The problem - All lines holding the word "bonded" are to be copied from the records beneath.

Entries taken from a collection -

________________________________________

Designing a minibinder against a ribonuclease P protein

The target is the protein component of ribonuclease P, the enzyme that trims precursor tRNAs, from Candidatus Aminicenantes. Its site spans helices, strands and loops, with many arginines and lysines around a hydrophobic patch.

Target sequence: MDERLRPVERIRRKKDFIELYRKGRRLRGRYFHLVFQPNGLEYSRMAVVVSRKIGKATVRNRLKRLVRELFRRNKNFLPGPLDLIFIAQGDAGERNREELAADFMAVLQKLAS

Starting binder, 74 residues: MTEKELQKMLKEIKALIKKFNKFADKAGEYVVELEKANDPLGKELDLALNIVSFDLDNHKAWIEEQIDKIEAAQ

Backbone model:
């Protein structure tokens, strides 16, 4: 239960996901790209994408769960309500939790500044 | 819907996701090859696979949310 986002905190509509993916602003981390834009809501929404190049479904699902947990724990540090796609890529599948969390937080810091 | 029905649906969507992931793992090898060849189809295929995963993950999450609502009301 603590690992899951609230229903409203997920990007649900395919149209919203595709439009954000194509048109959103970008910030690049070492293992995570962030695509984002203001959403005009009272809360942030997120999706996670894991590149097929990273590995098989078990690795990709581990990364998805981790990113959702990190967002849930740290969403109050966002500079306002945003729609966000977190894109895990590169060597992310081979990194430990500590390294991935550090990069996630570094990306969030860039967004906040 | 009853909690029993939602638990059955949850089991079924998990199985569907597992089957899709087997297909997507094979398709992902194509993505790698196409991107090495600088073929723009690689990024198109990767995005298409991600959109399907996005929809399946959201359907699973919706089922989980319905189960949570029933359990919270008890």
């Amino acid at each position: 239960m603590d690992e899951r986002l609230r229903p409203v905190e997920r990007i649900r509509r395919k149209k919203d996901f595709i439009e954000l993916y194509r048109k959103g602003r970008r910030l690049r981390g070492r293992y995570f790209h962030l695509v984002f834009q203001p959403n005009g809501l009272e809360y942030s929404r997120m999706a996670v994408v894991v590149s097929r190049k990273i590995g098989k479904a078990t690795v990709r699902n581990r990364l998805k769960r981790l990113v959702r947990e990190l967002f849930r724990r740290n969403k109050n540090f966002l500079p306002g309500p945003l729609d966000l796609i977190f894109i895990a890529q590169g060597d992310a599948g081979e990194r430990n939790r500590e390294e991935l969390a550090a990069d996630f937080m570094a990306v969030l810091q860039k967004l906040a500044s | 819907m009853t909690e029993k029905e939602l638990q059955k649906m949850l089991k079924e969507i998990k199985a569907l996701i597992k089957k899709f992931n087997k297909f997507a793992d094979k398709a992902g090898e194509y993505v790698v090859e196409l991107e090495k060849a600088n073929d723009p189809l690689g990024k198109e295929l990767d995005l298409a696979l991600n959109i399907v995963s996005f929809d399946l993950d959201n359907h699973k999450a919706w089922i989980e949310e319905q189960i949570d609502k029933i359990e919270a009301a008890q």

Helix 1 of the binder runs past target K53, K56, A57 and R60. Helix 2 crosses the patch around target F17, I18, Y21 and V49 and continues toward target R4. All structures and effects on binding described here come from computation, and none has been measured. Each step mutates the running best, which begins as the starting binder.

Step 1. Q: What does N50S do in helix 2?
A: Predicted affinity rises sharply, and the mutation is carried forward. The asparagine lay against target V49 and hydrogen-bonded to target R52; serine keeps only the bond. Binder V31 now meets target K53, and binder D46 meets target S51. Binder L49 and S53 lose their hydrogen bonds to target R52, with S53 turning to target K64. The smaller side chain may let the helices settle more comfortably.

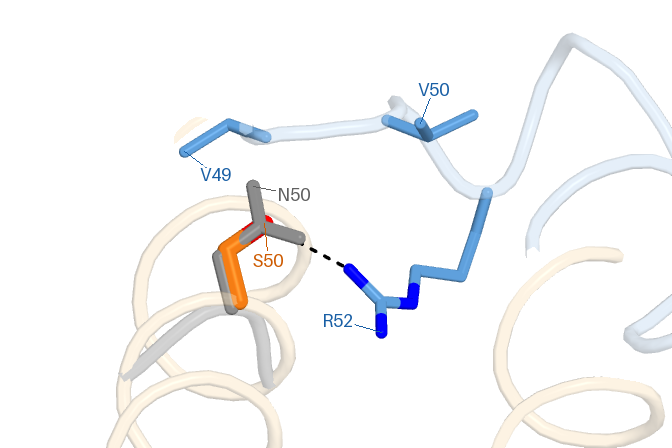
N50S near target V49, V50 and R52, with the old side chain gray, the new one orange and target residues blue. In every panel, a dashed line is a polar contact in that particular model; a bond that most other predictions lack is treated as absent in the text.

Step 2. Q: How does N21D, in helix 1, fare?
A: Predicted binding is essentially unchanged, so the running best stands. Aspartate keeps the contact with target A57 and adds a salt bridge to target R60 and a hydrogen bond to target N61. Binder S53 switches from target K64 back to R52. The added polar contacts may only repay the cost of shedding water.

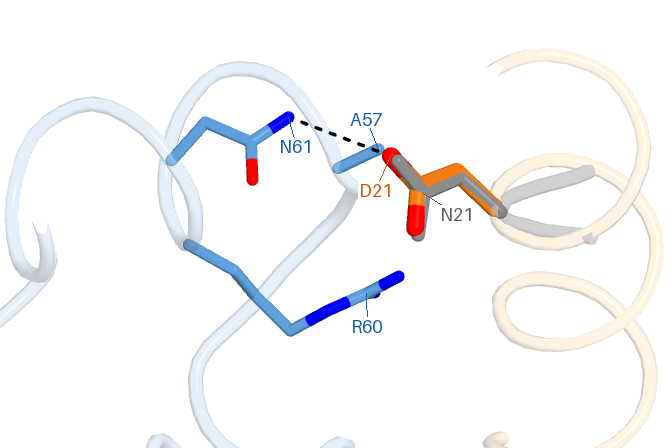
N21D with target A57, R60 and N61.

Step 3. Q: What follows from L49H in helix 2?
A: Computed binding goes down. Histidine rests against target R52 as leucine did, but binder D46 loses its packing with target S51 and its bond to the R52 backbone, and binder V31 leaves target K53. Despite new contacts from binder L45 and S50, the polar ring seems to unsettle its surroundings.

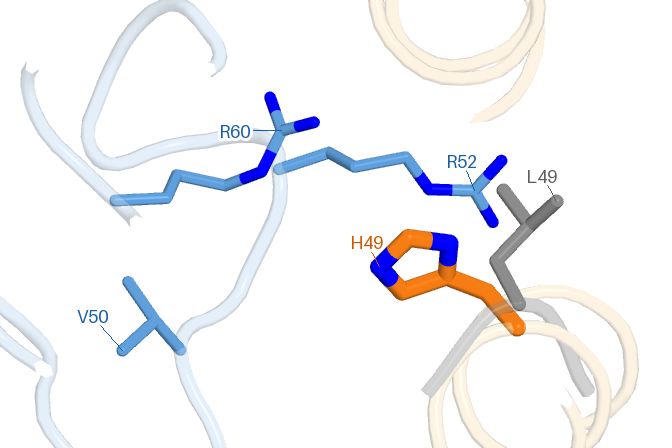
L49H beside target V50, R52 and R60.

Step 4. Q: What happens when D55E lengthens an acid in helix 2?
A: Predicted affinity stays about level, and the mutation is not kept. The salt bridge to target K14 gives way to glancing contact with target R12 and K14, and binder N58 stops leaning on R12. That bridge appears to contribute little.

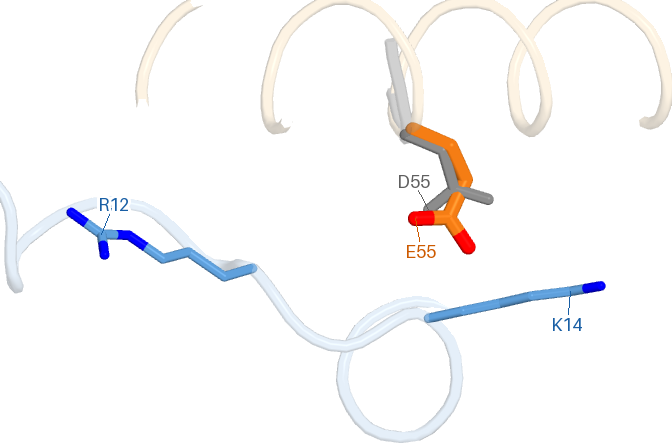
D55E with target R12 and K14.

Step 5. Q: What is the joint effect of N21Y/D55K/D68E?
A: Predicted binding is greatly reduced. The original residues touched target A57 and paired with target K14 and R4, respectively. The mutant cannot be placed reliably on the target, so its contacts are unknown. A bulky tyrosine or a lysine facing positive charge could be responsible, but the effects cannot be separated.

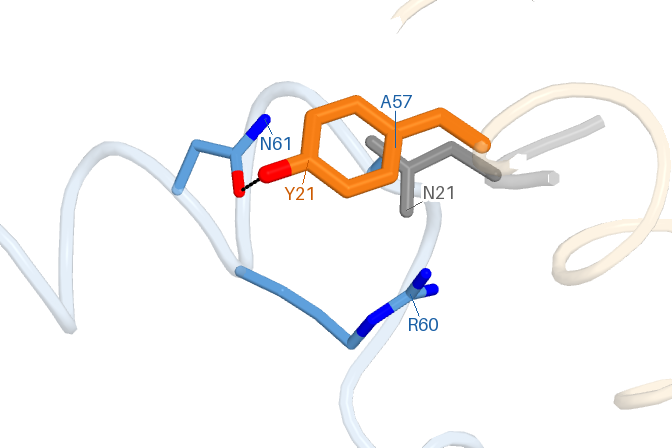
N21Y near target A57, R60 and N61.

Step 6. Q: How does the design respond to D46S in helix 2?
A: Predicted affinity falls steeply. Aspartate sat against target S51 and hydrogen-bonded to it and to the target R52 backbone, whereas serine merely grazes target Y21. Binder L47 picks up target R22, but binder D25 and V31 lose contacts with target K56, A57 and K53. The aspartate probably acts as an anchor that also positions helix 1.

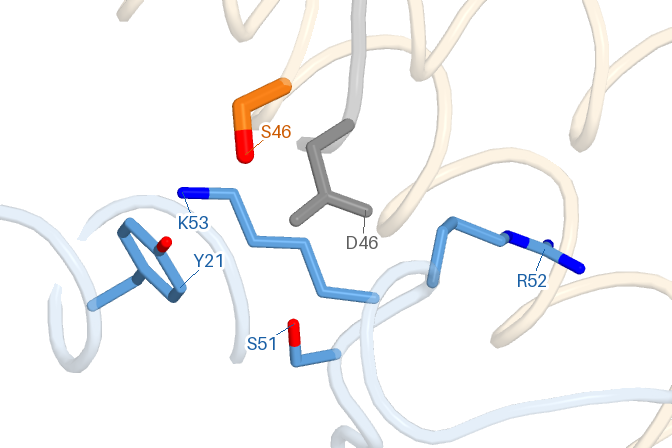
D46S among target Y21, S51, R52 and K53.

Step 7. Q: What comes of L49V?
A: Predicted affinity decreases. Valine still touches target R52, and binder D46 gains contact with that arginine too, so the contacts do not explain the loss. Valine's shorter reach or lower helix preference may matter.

________________________________________

Exercise output -
A: Predicted affinity rises sharply, and the mutation is carried forward. The asparagine lay against target V49 and hydrogen-bonded to target R52; serine keeps only the bond. Binder V31 now meets target K53, and binder D46 meets target S51. Binder L49 and S53 lose their hydrogen bonds to target R52, with S53 turning to target K64. The smaller side chain may let the helices settle more comfortably.
A: Predicted affinity falls steeply. Aspartate sat against target S51 and hydrogen-bonded to it and to the target R52 backbone, whereas serine merely grazes target Y21. Binder L47 picks up target R22, but binder D25 and V31 lose contacts with target K56, A57 and K53. The aspartate probably acts as an anchor that also positions helix 1.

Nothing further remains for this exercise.